→ **YOUR TASK**
Where a line of the material contains the string "Phenylobacterium", copy that line.

#####

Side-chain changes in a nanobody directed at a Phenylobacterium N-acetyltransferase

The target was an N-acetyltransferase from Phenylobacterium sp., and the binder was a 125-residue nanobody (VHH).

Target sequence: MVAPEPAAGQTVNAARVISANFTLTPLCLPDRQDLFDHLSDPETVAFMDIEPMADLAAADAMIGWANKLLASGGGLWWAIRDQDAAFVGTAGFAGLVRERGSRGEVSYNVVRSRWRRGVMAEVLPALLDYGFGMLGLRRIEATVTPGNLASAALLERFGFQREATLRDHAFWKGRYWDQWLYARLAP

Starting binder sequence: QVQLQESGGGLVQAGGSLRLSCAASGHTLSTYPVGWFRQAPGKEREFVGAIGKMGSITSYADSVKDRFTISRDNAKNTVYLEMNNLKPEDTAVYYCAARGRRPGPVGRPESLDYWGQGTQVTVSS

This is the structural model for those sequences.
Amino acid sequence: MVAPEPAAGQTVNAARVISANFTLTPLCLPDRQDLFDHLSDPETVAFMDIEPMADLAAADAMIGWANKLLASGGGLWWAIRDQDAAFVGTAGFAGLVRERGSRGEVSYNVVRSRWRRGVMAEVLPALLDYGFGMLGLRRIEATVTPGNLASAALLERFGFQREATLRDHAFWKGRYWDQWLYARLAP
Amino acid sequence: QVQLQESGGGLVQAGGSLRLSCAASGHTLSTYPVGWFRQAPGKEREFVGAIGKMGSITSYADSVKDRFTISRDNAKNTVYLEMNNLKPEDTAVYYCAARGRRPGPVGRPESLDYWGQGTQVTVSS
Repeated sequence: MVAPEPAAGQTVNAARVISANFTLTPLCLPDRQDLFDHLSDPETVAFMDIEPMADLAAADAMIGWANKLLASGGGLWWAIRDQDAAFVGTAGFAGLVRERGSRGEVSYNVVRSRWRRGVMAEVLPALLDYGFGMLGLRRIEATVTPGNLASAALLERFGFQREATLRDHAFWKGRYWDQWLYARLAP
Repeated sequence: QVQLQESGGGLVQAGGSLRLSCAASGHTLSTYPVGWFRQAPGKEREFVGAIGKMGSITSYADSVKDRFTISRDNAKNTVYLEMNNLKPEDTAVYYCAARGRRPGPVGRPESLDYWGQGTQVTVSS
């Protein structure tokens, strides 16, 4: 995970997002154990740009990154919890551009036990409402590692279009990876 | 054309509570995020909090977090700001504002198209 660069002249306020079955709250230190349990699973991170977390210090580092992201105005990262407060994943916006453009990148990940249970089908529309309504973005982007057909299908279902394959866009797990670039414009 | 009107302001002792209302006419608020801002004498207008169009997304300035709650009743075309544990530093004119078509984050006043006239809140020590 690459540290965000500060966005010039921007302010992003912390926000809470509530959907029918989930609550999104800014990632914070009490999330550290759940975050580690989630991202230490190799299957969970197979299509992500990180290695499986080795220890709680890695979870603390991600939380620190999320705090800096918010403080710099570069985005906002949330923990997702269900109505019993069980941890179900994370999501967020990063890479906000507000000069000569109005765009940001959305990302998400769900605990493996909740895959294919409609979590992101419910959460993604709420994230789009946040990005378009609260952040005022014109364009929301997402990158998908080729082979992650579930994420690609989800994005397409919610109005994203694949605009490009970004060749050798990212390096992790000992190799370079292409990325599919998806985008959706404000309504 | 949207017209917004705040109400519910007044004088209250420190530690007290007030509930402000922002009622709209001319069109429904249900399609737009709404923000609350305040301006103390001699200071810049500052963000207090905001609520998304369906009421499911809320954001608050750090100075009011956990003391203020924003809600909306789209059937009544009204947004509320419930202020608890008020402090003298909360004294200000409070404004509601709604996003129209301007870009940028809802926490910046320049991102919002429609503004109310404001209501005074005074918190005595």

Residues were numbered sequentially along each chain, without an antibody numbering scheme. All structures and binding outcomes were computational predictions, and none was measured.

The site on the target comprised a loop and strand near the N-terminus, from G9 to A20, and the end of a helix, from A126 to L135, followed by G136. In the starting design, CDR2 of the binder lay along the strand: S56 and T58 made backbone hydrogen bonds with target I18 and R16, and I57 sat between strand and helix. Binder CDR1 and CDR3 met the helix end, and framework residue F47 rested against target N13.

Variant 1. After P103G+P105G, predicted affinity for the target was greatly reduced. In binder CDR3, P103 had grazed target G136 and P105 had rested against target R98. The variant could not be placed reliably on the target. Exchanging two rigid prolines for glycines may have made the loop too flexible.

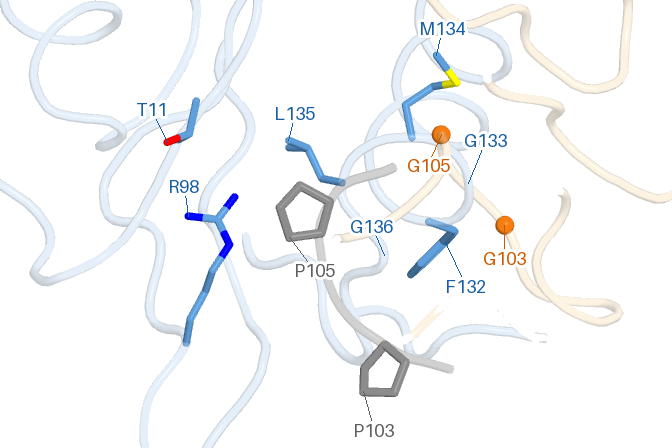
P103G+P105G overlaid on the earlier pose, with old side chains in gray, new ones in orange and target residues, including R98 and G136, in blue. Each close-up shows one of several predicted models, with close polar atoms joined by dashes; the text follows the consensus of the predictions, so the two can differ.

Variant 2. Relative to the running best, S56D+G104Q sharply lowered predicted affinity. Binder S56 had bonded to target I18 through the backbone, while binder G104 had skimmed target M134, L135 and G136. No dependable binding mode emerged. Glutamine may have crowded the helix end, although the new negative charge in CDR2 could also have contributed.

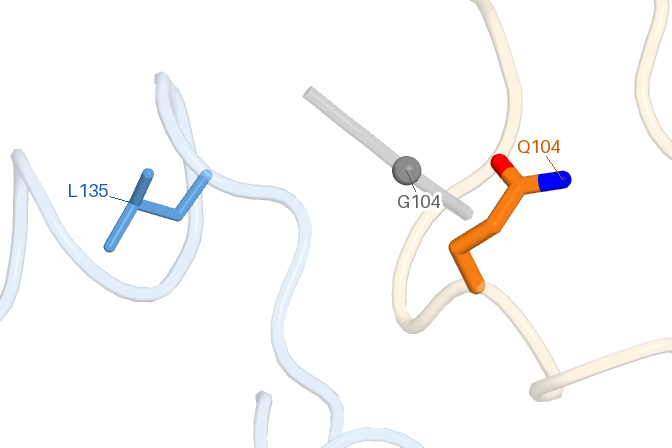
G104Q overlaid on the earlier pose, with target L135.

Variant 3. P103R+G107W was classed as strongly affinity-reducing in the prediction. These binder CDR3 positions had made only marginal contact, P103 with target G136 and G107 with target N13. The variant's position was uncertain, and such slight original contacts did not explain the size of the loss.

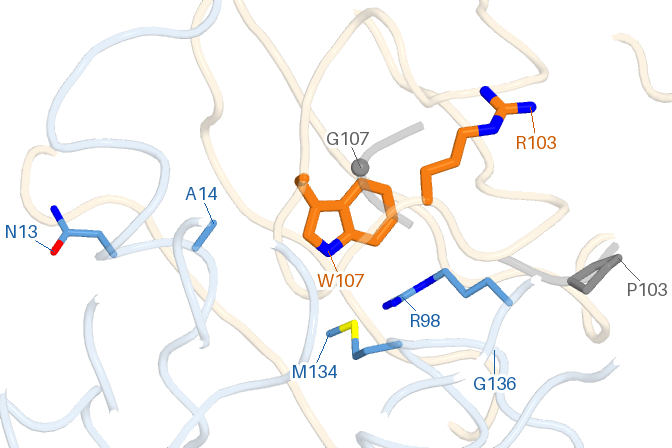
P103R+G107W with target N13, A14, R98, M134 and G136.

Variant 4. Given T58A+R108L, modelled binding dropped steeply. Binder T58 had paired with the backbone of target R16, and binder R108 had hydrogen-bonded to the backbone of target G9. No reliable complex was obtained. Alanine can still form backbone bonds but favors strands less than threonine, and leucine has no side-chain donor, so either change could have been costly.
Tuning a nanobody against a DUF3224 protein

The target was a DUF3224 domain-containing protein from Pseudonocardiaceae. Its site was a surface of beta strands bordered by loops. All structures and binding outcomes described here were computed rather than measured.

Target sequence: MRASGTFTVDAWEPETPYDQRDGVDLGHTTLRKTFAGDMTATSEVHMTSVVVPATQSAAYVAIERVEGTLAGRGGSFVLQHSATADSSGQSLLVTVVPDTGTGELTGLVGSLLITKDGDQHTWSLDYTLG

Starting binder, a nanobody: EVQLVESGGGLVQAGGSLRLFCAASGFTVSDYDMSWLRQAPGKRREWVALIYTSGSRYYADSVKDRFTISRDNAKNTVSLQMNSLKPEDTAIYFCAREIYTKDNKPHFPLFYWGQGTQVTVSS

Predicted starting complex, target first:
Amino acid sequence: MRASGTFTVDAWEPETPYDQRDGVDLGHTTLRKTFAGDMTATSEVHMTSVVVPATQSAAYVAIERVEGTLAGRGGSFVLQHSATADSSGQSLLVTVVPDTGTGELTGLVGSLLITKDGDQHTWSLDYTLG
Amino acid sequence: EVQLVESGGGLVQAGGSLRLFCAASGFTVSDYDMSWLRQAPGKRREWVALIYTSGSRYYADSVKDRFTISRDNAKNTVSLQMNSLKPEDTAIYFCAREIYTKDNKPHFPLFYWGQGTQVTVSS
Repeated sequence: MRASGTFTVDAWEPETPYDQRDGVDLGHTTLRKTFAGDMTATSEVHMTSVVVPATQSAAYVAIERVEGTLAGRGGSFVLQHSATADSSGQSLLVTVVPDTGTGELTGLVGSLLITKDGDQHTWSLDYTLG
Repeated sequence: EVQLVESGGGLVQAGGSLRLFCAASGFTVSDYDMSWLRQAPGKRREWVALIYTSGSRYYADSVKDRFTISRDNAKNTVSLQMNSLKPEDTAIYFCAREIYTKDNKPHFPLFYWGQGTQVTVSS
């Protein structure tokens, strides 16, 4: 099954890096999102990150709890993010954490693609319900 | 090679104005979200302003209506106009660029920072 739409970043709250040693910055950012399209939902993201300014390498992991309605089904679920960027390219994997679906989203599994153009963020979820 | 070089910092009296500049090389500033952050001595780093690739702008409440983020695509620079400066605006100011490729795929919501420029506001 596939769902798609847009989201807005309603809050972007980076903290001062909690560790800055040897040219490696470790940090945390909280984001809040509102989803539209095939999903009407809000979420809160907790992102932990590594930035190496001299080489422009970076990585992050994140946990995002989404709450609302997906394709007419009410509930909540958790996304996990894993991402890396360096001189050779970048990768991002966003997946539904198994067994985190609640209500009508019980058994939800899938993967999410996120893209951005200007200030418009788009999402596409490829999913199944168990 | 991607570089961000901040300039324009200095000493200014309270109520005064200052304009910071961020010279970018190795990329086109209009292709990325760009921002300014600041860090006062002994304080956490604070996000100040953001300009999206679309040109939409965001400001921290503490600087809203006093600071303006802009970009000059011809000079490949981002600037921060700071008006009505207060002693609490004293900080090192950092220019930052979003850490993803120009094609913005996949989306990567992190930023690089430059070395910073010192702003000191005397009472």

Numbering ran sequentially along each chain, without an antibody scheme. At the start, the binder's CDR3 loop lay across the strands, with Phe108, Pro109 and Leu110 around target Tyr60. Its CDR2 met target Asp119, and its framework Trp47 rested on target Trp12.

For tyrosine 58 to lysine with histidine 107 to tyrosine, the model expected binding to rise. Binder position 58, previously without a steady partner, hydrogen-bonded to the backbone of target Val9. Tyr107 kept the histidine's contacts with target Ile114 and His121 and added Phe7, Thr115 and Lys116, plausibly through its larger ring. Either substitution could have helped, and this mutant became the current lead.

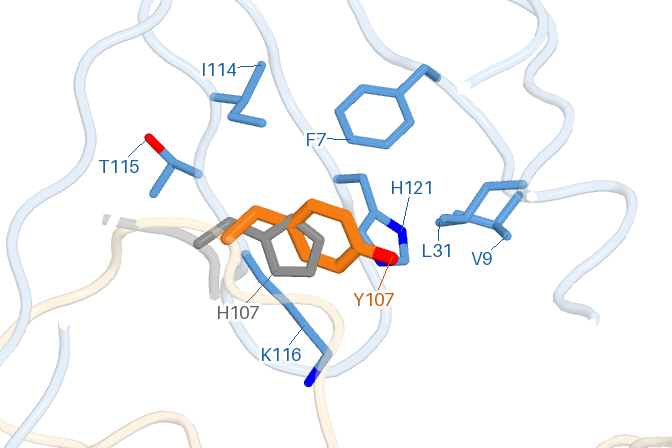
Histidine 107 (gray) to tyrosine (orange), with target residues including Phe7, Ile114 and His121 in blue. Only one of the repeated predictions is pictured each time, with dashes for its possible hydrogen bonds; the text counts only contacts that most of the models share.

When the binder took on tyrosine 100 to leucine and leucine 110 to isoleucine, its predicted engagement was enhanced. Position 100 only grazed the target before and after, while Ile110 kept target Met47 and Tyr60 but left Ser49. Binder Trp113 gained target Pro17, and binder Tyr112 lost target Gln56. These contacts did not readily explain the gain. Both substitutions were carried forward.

#####

→ **WRITTEN RESPONSE**
Side-chain changes in a nanobody directed at a Phenylobacterium N-acetyltransferase
The target was an N-acetyltransferase from Phenylobacterium sp., and the binder was a 125-residue nanobody (VHH).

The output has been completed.